**Your goal:**
From the material below, reproduce exactly the stretch of lines that begins with the line holding "In CDR3, L98" and ends with the line holding "E56Y beside target", skipping the pictures.

Start of Source data

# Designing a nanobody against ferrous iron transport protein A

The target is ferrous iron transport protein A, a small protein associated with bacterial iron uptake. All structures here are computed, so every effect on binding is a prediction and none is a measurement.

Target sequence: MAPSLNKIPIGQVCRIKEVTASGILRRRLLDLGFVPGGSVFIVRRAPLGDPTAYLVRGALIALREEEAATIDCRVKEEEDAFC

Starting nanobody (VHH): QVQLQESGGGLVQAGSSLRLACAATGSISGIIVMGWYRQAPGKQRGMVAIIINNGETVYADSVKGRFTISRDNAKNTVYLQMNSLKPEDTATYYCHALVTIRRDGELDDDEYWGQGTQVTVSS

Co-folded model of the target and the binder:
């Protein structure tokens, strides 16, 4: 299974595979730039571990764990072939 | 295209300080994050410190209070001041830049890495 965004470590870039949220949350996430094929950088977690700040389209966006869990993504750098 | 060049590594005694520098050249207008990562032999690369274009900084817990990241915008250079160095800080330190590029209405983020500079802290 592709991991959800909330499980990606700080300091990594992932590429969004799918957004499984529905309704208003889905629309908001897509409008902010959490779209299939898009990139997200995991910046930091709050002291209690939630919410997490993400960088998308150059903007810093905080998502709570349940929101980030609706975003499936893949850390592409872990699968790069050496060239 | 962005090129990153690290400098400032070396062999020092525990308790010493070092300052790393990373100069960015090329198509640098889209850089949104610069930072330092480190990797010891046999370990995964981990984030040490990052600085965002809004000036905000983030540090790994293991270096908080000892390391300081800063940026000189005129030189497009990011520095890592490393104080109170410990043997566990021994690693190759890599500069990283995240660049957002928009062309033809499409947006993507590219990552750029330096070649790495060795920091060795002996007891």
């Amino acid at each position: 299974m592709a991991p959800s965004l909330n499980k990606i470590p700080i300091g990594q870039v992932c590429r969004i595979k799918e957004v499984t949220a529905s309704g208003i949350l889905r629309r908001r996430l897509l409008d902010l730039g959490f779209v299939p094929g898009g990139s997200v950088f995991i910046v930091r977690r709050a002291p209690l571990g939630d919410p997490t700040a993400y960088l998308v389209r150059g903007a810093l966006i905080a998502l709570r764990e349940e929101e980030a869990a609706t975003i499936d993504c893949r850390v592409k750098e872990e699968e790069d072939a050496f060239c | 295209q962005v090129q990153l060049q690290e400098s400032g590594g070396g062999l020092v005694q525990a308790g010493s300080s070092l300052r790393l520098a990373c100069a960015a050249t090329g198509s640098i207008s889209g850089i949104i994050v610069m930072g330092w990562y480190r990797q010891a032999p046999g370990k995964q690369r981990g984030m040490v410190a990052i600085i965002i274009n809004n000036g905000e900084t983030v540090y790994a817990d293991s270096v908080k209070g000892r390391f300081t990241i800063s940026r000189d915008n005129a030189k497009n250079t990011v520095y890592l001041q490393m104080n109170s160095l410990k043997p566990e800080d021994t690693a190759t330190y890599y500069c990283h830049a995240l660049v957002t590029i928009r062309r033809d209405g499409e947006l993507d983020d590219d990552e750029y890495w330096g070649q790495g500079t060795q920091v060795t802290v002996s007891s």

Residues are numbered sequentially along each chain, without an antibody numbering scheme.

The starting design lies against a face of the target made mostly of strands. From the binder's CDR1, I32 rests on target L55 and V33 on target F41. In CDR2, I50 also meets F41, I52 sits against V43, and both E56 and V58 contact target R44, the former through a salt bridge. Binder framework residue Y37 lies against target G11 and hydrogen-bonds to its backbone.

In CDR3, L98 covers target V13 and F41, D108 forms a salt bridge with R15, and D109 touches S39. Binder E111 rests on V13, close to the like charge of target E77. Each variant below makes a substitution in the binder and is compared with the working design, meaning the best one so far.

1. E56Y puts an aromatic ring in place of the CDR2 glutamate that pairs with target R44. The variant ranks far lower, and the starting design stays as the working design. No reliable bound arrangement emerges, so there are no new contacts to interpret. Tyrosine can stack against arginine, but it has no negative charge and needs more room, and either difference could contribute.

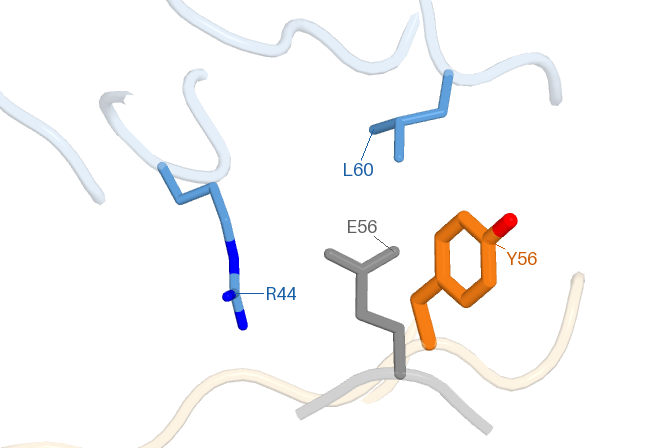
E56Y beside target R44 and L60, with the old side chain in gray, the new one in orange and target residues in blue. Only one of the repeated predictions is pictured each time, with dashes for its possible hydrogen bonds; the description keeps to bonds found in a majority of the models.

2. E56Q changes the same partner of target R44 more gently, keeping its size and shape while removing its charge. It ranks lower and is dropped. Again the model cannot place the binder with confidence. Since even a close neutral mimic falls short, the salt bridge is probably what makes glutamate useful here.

End of Source data

**Answer:**
In CDR3, L98 covers target V13 and F41, D108 forms a salt bridge with R15, and D109 touches S39. Binder E111 rests on V13, close to the like charge of target E77. Each variant below makes a substitution in the binder and is compared with the working design, meaning the best one so far.

1. E56Y puts an aromatic ring in place of the CDR2 glutamate that pairs with target R44. The variant ranks far lower, and the starting design stays as the working design. No reliable bound arrangement emerges, so there are no new contacts to interpret. Tyrosine can stack against arginine, but it has no negative charge and needs more room, and either difference could contribute.

E56Y beside target R44 and L60, with the old side chain in gray, the new one in orange and target residues in blue. Only one of the repeated predictions is pictured each time, with dashes for its possible hydrogen bonds; the description keeps to bonds found in a majority of the models.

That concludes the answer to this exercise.